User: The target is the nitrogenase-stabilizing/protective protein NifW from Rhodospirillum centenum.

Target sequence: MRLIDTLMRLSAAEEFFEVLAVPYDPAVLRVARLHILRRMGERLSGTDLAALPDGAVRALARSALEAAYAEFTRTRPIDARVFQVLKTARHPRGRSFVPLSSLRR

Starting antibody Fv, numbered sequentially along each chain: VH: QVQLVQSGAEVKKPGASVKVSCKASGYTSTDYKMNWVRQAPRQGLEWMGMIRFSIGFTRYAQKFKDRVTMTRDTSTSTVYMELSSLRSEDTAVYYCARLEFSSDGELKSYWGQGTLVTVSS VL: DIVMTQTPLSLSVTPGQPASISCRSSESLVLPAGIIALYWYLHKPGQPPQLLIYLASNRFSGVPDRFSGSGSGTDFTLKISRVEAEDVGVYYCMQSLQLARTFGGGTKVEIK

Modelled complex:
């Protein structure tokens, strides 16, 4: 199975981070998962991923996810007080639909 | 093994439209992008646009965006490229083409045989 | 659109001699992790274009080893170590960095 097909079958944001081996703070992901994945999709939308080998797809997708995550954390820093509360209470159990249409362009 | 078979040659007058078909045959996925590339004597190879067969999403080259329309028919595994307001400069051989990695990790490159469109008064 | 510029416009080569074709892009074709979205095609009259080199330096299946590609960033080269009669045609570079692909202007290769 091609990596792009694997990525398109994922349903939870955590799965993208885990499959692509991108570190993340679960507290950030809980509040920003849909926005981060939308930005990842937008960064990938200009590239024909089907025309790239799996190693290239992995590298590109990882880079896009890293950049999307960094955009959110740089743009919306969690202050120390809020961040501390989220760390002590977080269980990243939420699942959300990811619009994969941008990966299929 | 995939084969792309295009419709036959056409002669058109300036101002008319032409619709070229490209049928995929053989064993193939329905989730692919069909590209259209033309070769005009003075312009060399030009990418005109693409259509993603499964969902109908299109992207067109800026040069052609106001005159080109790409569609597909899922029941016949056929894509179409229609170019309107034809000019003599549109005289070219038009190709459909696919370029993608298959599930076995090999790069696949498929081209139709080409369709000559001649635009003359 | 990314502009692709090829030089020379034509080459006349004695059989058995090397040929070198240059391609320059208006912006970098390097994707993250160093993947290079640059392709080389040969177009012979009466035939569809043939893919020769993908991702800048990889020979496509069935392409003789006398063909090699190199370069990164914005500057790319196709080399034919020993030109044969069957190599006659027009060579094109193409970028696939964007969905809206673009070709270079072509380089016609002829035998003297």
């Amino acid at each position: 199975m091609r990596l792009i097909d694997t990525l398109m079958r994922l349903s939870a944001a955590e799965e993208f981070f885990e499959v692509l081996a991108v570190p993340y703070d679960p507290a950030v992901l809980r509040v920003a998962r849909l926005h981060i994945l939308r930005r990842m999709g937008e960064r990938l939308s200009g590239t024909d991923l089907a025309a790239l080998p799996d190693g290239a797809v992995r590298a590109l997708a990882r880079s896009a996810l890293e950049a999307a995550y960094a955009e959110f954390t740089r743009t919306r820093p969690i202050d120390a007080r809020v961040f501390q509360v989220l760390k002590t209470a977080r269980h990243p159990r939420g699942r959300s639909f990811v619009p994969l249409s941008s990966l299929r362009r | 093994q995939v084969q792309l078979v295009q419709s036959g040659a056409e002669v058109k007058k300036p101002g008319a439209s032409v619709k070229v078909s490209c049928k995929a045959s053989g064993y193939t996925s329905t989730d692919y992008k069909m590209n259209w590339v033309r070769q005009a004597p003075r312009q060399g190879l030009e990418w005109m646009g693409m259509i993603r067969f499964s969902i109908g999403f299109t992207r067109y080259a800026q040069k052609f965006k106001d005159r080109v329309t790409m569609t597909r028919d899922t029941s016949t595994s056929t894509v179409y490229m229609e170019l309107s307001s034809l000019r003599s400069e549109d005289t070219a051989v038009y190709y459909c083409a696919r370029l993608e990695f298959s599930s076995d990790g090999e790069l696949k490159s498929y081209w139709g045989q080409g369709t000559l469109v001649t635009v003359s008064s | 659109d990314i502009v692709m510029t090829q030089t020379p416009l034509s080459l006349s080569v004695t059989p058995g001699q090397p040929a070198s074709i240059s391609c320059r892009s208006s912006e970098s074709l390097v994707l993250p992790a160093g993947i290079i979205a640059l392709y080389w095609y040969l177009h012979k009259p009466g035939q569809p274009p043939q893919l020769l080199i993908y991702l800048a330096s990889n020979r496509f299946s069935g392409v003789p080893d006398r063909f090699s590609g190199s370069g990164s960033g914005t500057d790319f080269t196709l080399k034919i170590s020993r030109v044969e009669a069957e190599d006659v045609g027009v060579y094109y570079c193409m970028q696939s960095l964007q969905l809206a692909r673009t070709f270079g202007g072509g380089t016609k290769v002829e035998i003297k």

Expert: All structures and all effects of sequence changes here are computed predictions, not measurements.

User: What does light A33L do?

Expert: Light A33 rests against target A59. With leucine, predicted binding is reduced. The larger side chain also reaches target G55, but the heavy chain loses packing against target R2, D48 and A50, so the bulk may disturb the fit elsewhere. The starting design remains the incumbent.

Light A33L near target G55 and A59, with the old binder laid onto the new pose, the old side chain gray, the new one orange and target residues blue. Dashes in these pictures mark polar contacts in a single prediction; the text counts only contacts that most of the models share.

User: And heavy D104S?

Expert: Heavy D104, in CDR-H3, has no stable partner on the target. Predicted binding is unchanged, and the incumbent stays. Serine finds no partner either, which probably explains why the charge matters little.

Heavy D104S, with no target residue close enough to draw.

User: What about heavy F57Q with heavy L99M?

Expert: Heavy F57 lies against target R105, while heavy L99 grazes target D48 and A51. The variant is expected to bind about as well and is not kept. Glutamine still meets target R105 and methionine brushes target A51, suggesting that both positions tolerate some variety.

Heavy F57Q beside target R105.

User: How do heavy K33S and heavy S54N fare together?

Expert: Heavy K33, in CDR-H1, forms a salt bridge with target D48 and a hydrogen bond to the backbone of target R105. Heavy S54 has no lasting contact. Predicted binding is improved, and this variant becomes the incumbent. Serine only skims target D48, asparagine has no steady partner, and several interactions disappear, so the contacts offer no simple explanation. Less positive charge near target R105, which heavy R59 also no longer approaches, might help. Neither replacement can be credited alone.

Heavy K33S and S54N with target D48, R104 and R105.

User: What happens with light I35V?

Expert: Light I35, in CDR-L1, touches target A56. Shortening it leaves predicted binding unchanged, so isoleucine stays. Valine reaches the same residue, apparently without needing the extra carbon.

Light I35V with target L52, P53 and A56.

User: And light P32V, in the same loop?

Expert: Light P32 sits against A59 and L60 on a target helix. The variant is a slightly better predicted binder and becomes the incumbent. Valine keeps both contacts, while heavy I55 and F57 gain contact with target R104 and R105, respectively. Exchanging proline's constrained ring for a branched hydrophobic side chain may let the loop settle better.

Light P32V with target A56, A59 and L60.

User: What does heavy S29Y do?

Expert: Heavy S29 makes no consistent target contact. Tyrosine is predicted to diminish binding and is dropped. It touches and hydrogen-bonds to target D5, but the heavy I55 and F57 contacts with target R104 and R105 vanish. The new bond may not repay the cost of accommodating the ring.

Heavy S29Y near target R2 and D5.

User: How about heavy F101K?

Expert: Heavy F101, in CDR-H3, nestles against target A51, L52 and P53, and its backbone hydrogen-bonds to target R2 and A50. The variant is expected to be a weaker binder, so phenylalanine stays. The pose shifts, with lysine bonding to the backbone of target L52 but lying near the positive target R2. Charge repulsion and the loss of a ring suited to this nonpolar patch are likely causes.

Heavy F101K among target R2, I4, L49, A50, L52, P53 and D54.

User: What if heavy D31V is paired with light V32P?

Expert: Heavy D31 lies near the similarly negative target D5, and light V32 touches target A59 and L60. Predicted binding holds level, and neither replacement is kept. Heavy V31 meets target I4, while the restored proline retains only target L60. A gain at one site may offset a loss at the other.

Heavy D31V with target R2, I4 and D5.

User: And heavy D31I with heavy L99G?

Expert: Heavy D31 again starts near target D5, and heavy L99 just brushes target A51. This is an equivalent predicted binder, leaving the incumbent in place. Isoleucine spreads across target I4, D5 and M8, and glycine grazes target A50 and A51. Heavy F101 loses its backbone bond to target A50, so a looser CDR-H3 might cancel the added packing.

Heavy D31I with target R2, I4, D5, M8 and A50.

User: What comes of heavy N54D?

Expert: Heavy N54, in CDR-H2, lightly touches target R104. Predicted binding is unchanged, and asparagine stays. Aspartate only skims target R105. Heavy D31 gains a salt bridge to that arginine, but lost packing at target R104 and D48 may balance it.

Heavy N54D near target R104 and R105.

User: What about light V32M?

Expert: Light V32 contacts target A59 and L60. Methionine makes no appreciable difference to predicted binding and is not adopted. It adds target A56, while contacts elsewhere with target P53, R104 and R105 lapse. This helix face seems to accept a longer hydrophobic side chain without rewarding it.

## INSTRUCTIONS FOR THE TASK
Using the entries shown above, reproduce verbatim the lines from the line bearing "Expert: Heavy D104, in" to the line bearing "Expert: Heavy K33, in", inclusive.

## YOUR RESPONSE
Expert: Heavy D104, in CDR-H3, has no stable partner on the target. Predicted binding is unchanged, and the incumbent stays. Serine finds no partner either, which probably explains why the charge matters little.

Heavy D104S, with no target residue close enough to draw.

User: What about heavy F57Q with heavy L99M?

Expert: Heavy F57 lies against target R105, while heavy L99 grazes target D48 and A51. The variant is expected to bind about as well and is not kept. Glutamine still meets target R105 and methionine brushes target A51, suggesting that both positions tolerate some variety.

Heavy F57Q beside target R105.

User: How do heavy K33S and heavy S54N fare together?

Expert: Heavy K33, in CDR-H1, forms a salt bridge with target D48 and a hydrogen bond to the backbone of target R105. Heavy S54 has no lasting contact. Predicted binding is improved, and this variant becomes the incumbent. Serine only skims target D48, asparagine has no steady partner, and several interactions disappear, so the contacts offer no simple explanation. Less positive charge near target R105, which heavy R59 also no longer approaches, might help. Neither replacement can be credited alone.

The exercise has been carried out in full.